Sumner przy zaledwie stu dwudziestu metrach może przenieść do czterystu żołnierzy i dwóch lekkich czołgów naraz. Oczywiście kombinacji jest multum - od wersji z samymi siłami pancernymi po desant piechoty osłanianej przez skutery repulsorowe. Niezbyt imponujący wynik przy takim Acclamatorze, lecz Federacja może produkować swoje desantowce w masowych ilościach wystarczających do transportowania licznej armii.
Ale nie liczy się tylko ilość. Zostaje jeszcze kwestia bezpieczeństwa, a ta u Sumnera jest po prostu bardzo dobra. Silne osłony i pancerz wraz z konstrukcją kadłuba chronią przed lżejszą artylerią, zaś ciężką można zniszczyć. Oprócz tego desantowiec ten osiada dosyć nisko przez co rampy desantowe są osłaniane płytami opancerzenia oraz rzecz jasna ostrzałem karabinków laserowych zamontowanych wzdłuż obu burt wliczając w to stateczniki poziome. Teoretycznie spoglądając na Sumnera łapiecie się za głowę i próbujecie zastanowić się co złego uczynili projektanci tej jednostki. Pewnie uważacie umieszczenie całego uzbrojenia energetycznego (oprócz wspomnianych karabinków laserowych) na grzbiecie desantowca za wyjątkowo głupie, bo przecież powinny być one rozmieszczone także na spodzie, by oczyszczać teren lądowania. Niby tak, jednak prawda wygląda zupełnie inaczej.
Owszem, Sumner może chronić się za pomocą swej lekkiej artylerii laserowej i przeciwlotniczej w ograniczonym zakresie co naraża go na atak od spodu. Ale konstruktorzy zadbali o to, by spód został dodatkowo opancerzony o jakieś trzydzieści procent oraz zaopatrzony w pancerny kołnierz - pozostając w pewnym oddaleniu od kadłuba zapewnia on dodatkową "strefę buforową" w przypadku trafienia oraz osłania rampy desantowe. Dlatego na dobrą sprawę desantowiec Federacji może zostać zneutralizowany dopiero przez najmocniejsze egzemplarze lekkiej artylerii lub coś większego kalibru.

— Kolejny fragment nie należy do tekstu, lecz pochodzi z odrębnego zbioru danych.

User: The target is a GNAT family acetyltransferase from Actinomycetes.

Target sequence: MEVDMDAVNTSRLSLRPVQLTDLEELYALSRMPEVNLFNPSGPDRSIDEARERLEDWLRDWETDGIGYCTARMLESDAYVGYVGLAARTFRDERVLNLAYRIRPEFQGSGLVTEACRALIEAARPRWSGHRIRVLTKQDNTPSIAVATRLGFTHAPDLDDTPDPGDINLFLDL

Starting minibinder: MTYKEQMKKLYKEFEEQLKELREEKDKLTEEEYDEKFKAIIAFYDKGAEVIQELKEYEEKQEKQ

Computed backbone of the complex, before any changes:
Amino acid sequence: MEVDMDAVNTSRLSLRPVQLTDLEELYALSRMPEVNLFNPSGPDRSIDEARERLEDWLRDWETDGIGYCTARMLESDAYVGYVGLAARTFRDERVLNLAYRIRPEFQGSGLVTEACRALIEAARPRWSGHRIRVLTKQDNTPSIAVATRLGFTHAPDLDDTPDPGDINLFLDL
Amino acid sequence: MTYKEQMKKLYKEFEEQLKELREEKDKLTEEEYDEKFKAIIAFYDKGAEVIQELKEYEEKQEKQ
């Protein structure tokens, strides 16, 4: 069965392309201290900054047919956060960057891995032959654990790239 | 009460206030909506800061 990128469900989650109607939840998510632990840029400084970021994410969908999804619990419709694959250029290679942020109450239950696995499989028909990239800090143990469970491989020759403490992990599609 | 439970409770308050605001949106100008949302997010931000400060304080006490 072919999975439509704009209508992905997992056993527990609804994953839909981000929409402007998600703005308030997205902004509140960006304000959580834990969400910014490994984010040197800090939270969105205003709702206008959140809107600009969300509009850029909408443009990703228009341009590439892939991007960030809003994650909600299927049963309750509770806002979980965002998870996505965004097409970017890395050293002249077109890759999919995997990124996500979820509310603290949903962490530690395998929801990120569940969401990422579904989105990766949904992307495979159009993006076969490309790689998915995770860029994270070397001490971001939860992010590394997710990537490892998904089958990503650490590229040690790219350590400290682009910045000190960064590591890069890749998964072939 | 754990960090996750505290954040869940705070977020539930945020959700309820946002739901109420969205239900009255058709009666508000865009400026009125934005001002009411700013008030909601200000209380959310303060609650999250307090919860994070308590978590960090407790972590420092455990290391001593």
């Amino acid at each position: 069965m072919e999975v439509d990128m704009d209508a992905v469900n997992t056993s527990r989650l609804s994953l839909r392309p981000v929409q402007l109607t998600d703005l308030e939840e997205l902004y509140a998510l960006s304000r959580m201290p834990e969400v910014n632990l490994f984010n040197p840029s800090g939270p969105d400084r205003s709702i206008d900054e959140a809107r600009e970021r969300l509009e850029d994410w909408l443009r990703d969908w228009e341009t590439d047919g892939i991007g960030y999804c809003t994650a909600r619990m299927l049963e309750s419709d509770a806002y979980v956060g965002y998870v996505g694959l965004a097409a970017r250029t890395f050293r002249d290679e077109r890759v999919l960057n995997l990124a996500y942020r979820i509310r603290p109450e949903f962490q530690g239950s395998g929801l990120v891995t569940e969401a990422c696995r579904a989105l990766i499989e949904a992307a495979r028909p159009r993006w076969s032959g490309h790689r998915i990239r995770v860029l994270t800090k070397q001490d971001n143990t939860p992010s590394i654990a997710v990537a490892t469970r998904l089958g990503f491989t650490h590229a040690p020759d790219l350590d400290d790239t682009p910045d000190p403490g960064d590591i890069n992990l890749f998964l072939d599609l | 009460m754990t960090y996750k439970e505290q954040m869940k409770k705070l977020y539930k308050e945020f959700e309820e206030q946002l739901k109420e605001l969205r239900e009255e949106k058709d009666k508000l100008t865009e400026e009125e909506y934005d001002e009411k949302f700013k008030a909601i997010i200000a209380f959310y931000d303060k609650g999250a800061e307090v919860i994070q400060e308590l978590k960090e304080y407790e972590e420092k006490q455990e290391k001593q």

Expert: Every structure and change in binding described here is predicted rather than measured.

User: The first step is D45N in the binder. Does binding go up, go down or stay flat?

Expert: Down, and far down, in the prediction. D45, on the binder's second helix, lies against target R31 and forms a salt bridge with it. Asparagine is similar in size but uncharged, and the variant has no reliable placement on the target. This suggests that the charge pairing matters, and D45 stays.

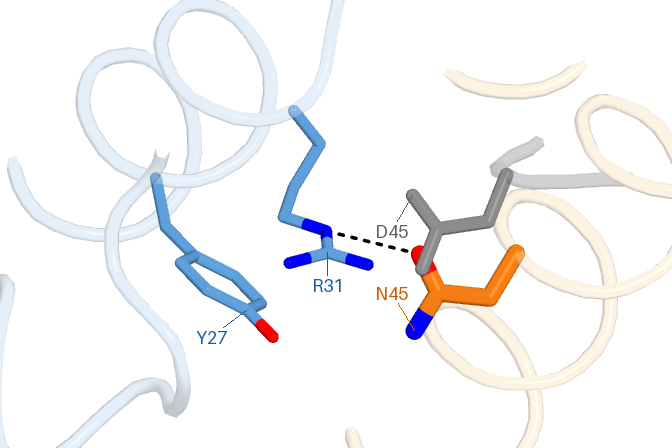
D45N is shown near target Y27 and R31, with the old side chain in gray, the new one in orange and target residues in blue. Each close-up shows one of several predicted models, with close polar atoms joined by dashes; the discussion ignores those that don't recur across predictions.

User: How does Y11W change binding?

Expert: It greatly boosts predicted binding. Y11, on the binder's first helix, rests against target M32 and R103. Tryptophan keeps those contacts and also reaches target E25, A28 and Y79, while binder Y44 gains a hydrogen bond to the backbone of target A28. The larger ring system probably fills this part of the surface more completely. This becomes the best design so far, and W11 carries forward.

Czy to znaczy, że oprócz karabinków Sumner nie może nijak atakować celów przy podejściu? Nie może atakować uzbrojeniem energetycznym – to fakt. Jednakże desantowiec posiada na spodzie cztery wyrzutnie pocisków uniwersalnych z zaawansowanymi dalmierzami celowniczymi, które służą wyłącznie jednemu - zroszeniu powierzchni planety deszczem rakiet, by zdezorganizować obronę wroga oraz zlikwidować problematyczne punkty defensywne. A może do tego wykorzystać szeroką gamę amunicji od rozpryskowej, przez kasetową i EMP, po burzącą oraz przeciwpancerną. Warty odnotowania jest fakt, że takie pociski naprowadzić mogą także naziemni zwiadowcy, jacy przekażą odpowiednie koordynaty.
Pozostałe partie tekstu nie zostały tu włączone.